On the issue of overpayment, the Board agreed with the grievor that he should not have to pay back this amount as it was part of the offer to convince him to transfer in the Reg F; the grievor was diligent in requesting that his pay level be confirmed before accepting the offer and the error was solely the CF's responsibility. The Board was of the view that the CF had broken a promise made to the grievor who should be compensated accordingly.

The Board noted that in this decision, as well as in previous decisions, the CMP continues to state that remission does not apply to serving members; the Board reiterated its opinion that all Canadians, including CF members, have recourse to these remedial provisions of the Financial Administration Act (FAA).

The Board recommended the CDS uphold the grievance.

The Board recommended the CDS acknowledge the CF error that led to a breach of promise with respect to the rank and pay granted to the grievor on transfer to the Reg F and that the CDS consider providing financial redress for the breached promise through any mechanism available to him within the context of the grievance process.

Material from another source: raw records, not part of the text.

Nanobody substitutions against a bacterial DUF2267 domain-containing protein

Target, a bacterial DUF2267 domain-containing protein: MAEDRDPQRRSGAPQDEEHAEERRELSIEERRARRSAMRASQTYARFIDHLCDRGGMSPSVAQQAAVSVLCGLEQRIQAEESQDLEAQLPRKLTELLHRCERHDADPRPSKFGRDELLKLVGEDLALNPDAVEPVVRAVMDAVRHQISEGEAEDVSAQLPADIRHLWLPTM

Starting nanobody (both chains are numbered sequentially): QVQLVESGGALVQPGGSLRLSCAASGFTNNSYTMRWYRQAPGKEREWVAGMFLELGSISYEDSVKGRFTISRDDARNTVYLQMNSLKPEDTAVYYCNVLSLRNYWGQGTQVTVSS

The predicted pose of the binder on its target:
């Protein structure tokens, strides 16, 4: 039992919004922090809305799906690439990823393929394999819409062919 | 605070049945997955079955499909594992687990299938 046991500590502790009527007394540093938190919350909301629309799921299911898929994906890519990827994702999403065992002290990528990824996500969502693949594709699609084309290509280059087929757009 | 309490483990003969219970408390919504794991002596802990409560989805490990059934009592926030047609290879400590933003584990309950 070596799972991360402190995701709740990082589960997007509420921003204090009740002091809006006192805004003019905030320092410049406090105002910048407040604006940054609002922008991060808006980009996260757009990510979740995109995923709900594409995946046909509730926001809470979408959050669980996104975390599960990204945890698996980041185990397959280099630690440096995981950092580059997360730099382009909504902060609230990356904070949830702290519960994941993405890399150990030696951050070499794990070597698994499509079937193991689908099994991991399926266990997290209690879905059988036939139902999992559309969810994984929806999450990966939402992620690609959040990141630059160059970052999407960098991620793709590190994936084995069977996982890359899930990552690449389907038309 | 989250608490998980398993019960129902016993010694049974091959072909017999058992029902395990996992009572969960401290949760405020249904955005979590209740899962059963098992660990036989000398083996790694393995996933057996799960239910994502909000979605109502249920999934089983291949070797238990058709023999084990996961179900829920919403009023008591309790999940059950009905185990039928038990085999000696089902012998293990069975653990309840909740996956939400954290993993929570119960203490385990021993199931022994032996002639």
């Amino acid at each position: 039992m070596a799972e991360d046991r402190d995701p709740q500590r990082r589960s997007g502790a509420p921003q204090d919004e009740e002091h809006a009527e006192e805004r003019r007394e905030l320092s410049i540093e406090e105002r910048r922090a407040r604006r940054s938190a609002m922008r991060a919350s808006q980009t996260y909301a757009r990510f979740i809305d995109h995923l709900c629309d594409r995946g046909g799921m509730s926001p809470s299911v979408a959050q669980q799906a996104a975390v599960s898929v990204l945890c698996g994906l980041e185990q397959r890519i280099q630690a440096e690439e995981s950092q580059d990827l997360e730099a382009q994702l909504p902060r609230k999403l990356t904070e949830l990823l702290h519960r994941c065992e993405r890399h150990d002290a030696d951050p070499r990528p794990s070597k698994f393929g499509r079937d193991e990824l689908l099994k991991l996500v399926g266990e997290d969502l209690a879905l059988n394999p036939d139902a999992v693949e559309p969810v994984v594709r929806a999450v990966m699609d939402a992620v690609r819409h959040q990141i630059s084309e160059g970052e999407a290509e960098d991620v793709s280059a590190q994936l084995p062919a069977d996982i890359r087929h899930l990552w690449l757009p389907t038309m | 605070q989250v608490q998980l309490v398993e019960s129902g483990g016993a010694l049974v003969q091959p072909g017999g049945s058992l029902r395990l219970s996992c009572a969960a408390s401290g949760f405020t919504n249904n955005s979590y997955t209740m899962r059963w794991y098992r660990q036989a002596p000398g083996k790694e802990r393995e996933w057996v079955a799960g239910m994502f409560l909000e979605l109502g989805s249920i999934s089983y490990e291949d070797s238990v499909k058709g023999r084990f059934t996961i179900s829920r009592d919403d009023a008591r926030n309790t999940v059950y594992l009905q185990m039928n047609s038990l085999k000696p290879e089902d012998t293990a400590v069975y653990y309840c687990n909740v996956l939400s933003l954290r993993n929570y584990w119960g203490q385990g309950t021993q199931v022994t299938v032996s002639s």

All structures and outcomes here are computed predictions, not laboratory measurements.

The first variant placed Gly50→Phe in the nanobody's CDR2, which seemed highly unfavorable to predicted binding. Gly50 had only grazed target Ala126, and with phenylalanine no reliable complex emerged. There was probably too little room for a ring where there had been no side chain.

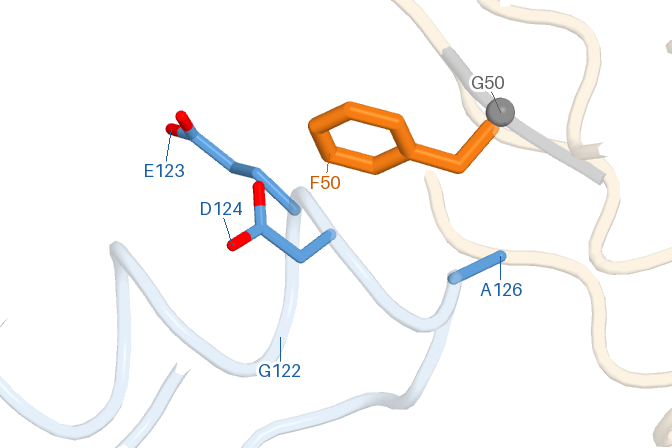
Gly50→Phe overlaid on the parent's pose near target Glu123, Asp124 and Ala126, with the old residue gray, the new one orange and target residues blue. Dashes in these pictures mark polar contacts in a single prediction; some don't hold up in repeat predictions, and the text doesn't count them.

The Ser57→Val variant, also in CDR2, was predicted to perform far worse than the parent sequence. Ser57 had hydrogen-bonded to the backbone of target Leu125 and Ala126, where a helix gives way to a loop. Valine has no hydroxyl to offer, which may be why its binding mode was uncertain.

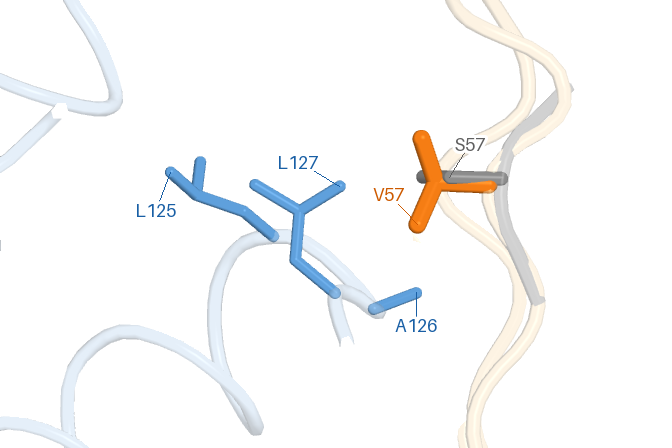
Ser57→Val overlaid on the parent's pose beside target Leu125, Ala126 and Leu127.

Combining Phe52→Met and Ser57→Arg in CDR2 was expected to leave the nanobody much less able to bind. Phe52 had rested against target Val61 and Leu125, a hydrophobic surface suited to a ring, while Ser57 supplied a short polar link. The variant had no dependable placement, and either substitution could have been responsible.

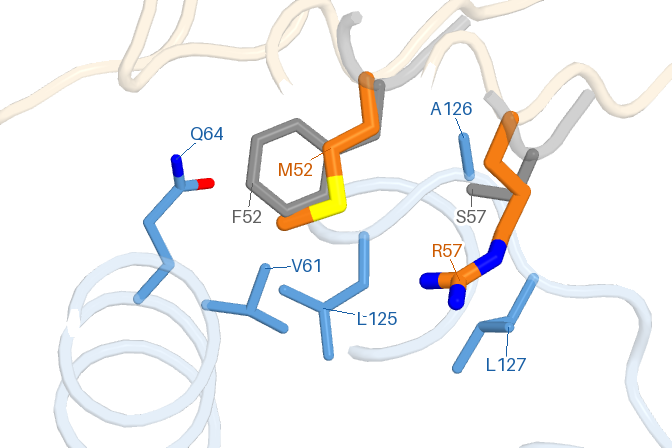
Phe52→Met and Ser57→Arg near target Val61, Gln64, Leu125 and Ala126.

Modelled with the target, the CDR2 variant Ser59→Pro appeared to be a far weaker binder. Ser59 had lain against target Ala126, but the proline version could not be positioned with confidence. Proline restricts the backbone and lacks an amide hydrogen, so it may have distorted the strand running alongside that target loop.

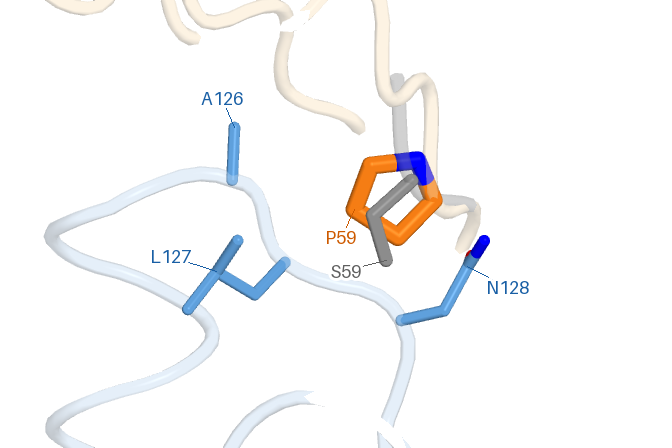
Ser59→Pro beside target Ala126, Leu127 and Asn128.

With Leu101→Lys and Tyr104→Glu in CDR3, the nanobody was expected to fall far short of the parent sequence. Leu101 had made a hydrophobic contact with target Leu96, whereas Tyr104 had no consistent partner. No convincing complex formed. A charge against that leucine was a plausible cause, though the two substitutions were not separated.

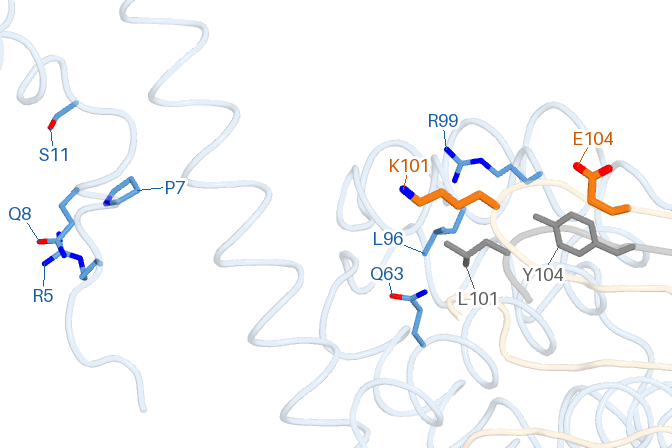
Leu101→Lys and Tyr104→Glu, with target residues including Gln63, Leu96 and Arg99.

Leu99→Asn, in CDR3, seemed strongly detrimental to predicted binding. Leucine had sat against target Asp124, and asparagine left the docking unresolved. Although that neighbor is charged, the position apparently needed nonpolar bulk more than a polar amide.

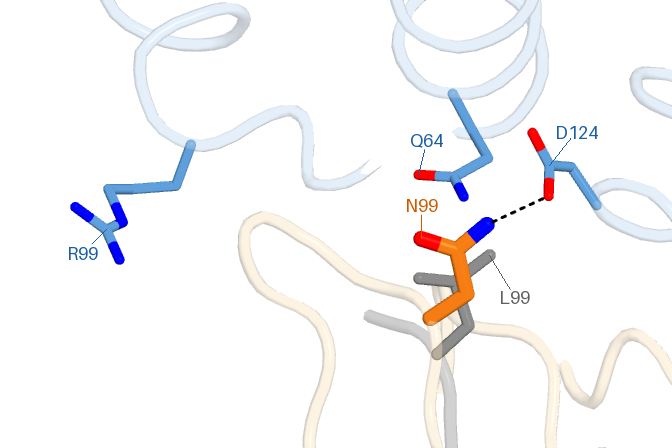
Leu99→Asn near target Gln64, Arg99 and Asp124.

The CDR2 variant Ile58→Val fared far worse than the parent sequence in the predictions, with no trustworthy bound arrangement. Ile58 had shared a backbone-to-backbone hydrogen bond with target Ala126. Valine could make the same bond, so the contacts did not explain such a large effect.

Alternatively, the Board recommended the CDS forward the file to the Director Claims and Civil Litigation, with support and explanation, for review as a potential claim of breach of contract.

Alternatively, the Board recommended the CDS direct departmental authorities to prepare a TB submission requesting support for the remission of the debt, as per section 23 of the FAA.

Shoud the CDS request that a TB submission be prepared and submitted, the Board recommended the CDS suspend the recovery actions until the TB Ministers have rendered their decision.

The Board recommended the Comd CFRG be informed that in situations where Queen's Regulations and Orders for the Canadian Forces sub-paragraph 7.06(1)(b) is applicable, he is the appropriate IA.

The Board recommended the CMP be informed that subsection 23 (2.1) of the FAA regarding remission remains available to CF members.

CDS Decision Summary

CDS Decision Date: 2015–04–08

Case withdrawn at Final Authority level.